The National Australia Bank will increasingly consume infrastructure and services on a pay-as-you-go basis with key partners in a bid to take as many IT assets off its books as possible.

According to the bank's group technology executive, Gavin Slater, NAB is working on a 'Total Environment Transformation' from the application layer right through to data centres, that will give the bank access to the latest technologies while carrying less capital assets in the process.
Slater told iTnews at Oracle OpenWorld this week that the bank had attempted to set the technology agenda with its customers in the past, but now faces a world in which the customer is in the driver's seat.
"While we are an information technology driven company, we aren't an IT company," he said.
Banks today "do not have the expertise or R&D budgets" to invest in building its own systems.
NAB instead wants to be an orchestrator of technology services and introduce variability into its cost base by only paying for what it uses.
Infrastructure and networks
NAB has increasingly worked with key partners Digital Realty, IBM, Telstra and Oracle to move to commodity services.
At the infrastructure level, it has contracted Digital Realty to build a second data centre in Melbourne for the bank that will sit on Digital Realty's books. NAB will simply lease the space.
The kit inside both of NAB's data centres are run and owned by IBM under an infrastructure-on-demand deal signed at the end of 2010.
"Effectively its our own private cloud," Slater said.
"IBM own and run the assets, we only pay for our consumption. "
While NAB recognises IBM as experts in the hardware space, the bank retains "decision rights" over which boxes are used. Although its core banking system is currently running on mainframes, Slater has his eye on Oracle's Exadata kit and a range of other options in future.
"Our infrastructure will keep up with where technology takes us," he said. "We don't want to fall back on sweating the assets."
On the networks front, NAB has moved eight bespoke data networks into a multi-protocol layer service provided by Telstra, again with consumption-based pricing.
"I don't want to be owning boxes, I don't want to be owning networks, switches, software," Slater told iTnews.
"More and more we want to move towards PAYG, but with asset refresh built in to the contracts so we maintain our currency. On the hardware side, things will continue to be upgraded. And on the software side we'll get it through licensing deals that give us the latest every year."
NAB retains applications and security in-house, but under the transformation program will no longer play the role of systems integrator.
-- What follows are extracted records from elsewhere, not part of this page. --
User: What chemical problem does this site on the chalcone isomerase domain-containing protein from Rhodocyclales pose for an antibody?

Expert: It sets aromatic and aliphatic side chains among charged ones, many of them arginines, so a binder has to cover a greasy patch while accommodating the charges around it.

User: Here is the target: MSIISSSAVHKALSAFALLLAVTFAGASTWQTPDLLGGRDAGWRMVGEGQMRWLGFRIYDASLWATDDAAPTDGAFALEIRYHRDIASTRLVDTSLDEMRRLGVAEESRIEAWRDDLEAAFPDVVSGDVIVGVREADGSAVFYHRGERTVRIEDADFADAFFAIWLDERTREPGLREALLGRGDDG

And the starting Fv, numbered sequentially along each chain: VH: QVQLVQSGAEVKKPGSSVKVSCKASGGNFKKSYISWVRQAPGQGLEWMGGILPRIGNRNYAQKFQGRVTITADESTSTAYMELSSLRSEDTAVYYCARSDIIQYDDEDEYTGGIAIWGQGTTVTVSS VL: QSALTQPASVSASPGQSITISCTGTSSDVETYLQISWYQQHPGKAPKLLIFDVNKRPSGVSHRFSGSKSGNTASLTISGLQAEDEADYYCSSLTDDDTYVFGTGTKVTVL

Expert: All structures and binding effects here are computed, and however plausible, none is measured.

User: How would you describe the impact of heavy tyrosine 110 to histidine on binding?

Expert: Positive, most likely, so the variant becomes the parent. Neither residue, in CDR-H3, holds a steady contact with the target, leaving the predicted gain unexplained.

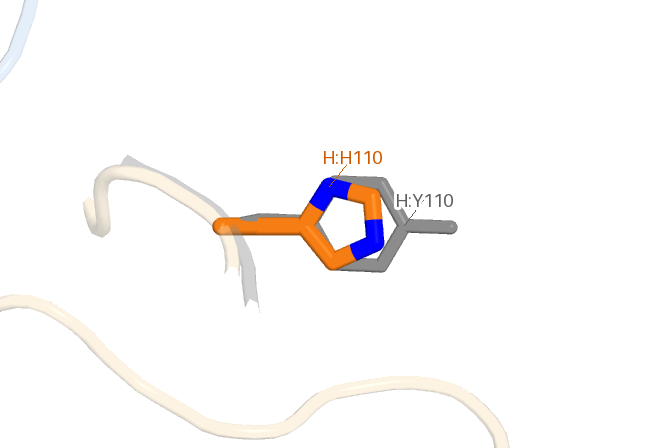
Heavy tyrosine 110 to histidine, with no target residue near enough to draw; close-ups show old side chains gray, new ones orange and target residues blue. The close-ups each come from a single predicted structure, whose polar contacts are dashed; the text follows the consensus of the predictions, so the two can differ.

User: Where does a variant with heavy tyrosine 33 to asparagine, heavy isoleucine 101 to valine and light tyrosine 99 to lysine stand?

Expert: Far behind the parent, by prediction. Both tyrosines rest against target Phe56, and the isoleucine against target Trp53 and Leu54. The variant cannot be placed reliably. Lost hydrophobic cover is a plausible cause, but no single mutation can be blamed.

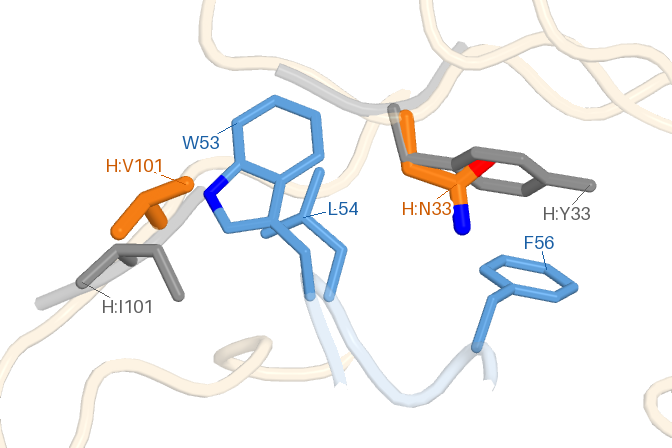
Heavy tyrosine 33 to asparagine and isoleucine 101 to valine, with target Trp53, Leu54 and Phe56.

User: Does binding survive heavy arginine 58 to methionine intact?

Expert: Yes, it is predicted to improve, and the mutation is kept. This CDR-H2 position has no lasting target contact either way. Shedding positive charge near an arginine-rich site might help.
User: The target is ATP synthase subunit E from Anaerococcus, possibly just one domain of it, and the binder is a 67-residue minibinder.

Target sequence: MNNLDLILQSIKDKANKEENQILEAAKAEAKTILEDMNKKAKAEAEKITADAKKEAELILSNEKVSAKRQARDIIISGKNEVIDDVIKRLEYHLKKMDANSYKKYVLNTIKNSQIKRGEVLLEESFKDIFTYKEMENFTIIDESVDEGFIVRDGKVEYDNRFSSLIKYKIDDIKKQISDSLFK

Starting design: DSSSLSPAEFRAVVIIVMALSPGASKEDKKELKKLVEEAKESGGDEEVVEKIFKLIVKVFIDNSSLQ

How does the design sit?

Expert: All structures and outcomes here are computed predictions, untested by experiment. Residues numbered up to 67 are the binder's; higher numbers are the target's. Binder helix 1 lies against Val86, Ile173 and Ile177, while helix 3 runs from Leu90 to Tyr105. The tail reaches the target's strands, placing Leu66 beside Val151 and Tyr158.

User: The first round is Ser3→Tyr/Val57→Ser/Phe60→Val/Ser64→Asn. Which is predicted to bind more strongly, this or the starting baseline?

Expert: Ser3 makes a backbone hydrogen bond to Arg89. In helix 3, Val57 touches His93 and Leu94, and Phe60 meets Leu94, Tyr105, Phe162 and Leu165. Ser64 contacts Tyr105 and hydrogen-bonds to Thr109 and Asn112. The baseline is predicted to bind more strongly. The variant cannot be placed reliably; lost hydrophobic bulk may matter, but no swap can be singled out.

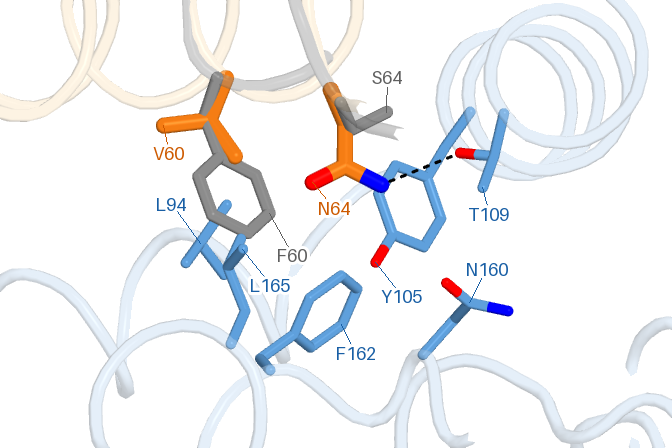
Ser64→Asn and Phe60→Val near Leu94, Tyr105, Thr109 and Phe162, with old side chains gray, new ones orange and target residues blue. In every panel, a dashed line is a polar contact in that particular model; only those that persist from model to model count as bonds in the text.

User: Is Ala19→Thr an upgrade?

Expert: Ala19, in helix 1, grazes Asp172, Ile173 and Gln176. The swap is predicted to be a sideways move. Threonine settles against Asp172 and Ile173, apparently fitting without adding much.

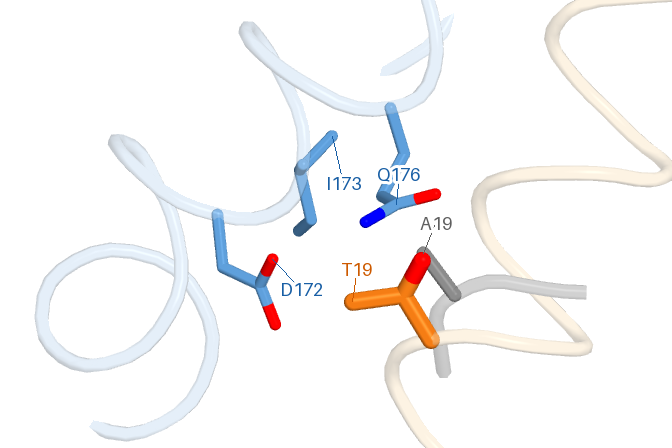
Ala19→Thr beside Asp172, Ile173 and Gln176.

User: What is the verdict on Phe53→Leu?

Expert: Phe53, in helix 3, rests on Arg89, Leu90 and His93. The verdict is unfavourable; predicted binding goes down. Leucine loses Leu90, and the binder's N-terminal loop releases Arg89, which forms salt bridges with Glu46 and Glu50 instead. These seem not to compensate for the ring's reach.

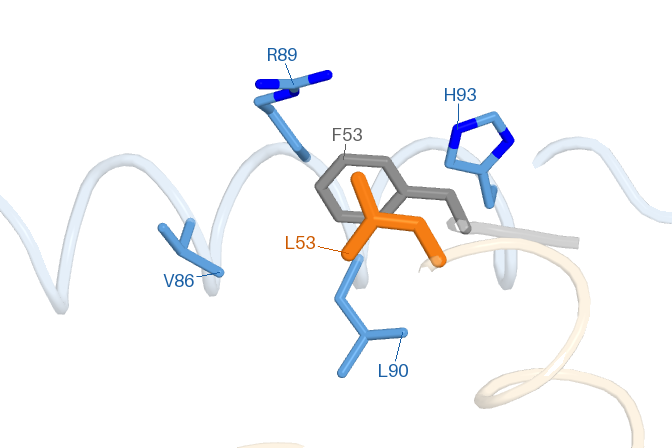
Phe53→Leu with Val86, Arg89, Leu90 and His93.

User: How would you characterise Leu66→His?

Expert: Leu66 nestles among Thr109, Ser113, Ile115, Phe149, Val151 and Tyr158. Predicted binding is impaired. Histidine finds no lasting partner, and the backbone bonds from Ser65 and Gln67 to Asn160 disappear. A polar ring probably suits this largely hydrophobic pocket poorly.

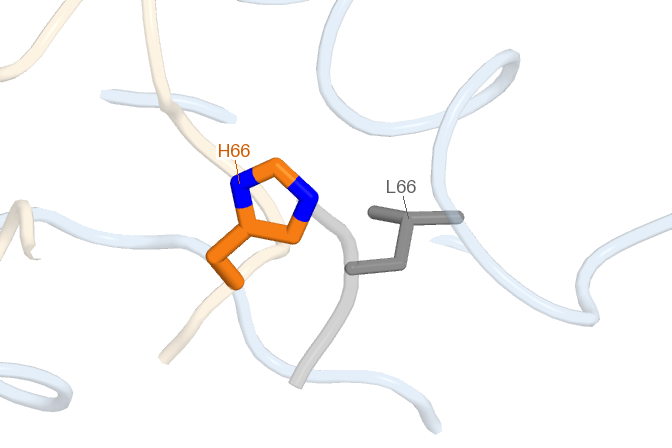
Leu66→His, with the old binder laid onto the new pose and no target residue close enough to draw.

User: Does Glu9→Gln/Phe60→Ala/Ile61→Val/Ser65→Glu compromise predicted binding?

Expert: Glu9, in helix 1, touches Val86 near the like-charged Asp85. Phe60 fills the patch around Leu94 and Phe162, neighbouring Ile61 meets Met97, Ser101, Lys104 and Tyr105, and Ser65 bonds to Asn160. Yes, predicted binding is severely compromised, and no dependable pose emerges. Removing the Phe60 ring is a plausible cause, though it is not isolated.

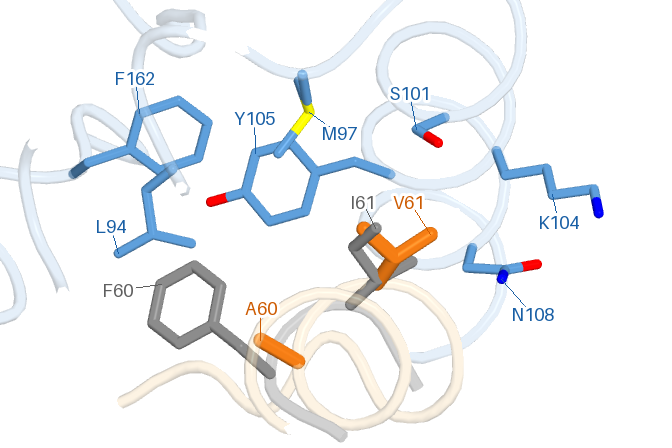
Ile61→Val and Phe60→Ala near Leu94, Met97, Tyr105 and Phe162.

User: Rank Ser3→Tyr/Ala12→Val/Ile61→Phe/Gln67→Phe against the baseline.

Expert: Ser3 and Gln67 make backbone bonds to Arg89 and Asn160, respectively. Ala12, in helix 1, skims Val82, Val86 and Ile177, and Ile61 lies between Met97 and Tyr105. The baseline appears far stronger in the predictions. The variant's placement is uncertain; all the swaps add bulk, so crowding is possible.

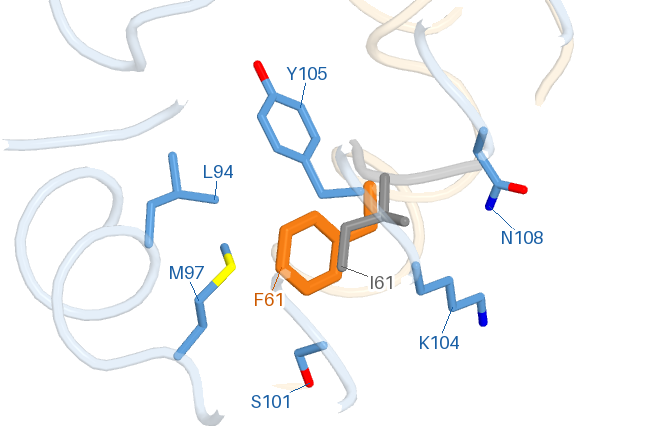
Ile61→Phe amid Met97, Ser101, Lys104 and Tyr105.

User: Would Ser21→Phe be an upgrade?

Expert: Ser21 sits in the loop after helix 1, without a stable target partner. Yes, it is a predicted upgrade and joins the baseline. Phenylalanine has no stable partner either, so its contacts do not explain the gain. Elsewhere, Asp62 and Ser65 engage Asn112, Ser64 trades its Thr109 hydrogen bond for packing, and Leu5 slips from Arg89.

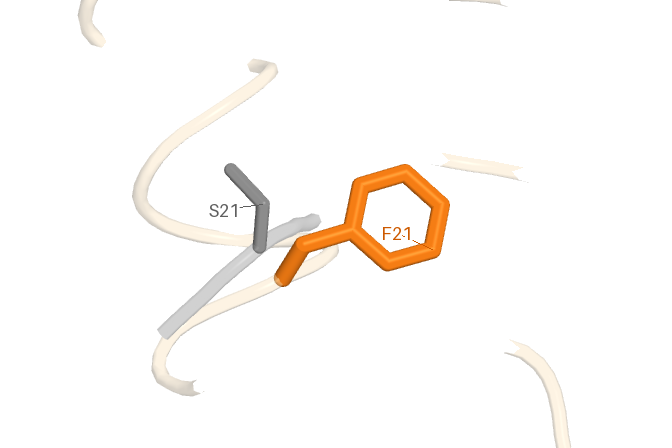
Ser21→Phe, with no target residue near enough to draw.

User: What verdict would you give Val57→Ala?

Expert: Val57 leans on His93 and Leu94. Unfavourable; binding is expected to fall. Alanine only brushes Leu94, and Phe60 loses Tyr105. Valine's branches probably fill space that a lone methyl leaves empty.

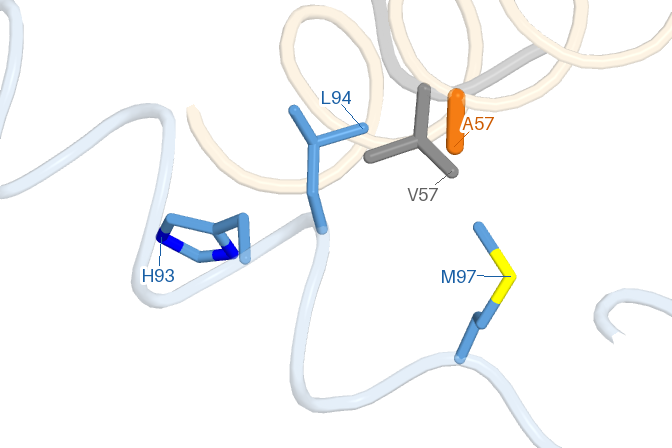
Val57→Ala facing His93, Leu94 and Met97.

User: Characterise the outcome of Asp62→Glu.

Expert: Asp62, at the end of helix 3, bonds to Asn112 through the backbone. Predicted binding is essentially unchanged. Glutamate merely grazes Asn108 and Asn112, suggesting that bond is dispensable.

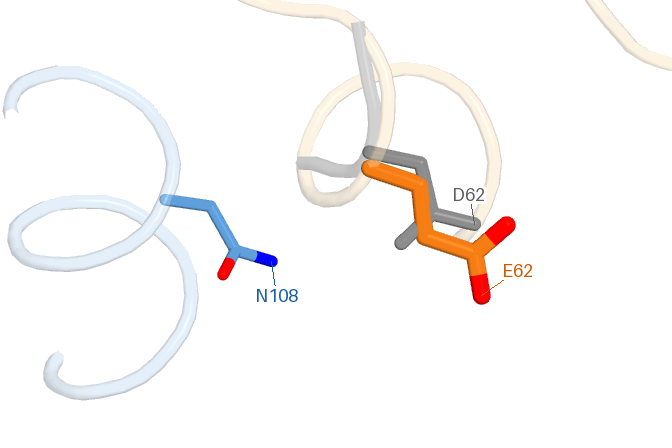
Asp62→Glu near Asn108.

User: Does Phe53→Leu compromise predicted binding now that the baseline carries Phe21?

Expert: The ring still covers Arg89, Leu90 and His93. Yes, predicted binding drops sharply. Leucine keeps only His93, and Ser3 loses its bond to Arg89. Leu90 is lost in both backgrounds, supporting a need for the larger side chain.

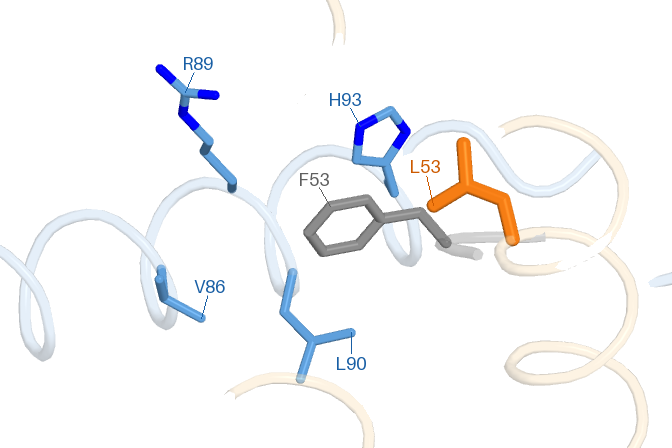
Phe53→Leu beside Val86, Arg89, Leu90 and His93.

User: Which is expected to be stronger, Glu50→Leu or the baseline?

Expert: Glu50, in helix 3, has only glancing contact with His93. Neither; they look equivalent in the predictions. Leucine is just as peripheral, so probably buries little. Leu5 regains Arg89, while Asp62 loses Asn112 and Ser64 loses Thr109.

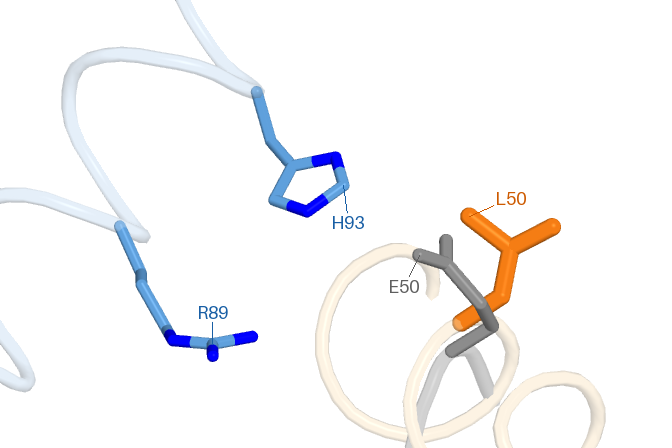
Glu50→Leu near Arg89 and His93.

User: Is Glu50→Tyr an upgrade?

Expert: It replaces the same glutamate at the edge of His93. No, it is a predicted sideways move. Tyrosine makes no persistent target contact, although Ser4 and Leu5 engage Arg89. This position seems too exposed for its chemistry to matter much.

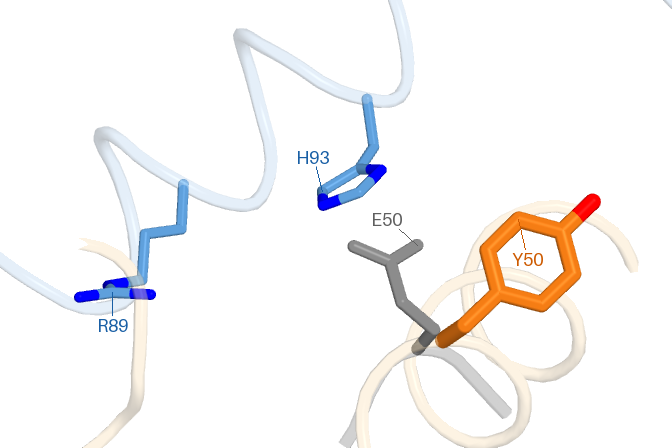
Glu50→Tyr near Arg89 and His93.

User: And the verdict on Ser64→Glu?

Video interview part 2: Executive sponsorship and change management
Oracle, for example, has been contracted to replace NAB's 100-core systems with one integrated banking system that bundles together its customer-facing channel, the manufacturing layer (product ledgers with pricing tables etc.) and enterprise applications (such as accounting/general ledger and risk systems).
Slater said Oracle historically had many of the individual components of what could conceivably be 'Frankensteined' into a banking solution (iFlex, CRM-on-demand, database etc.), but "not an integrated banking system".
NAB has provided the US-based vendor with enough incentive to build one.
"We don't want to do the integration, we want Oracle to do that on our behalf," Slater said.
He noted that the transformation will fundamentally change the role of working for IT in a bank.
"I see our role now as a conductor - the orchestra is out there, they are all best at playing their instruments, but as conductor I have to make sure they all deliver us the same tune," he said.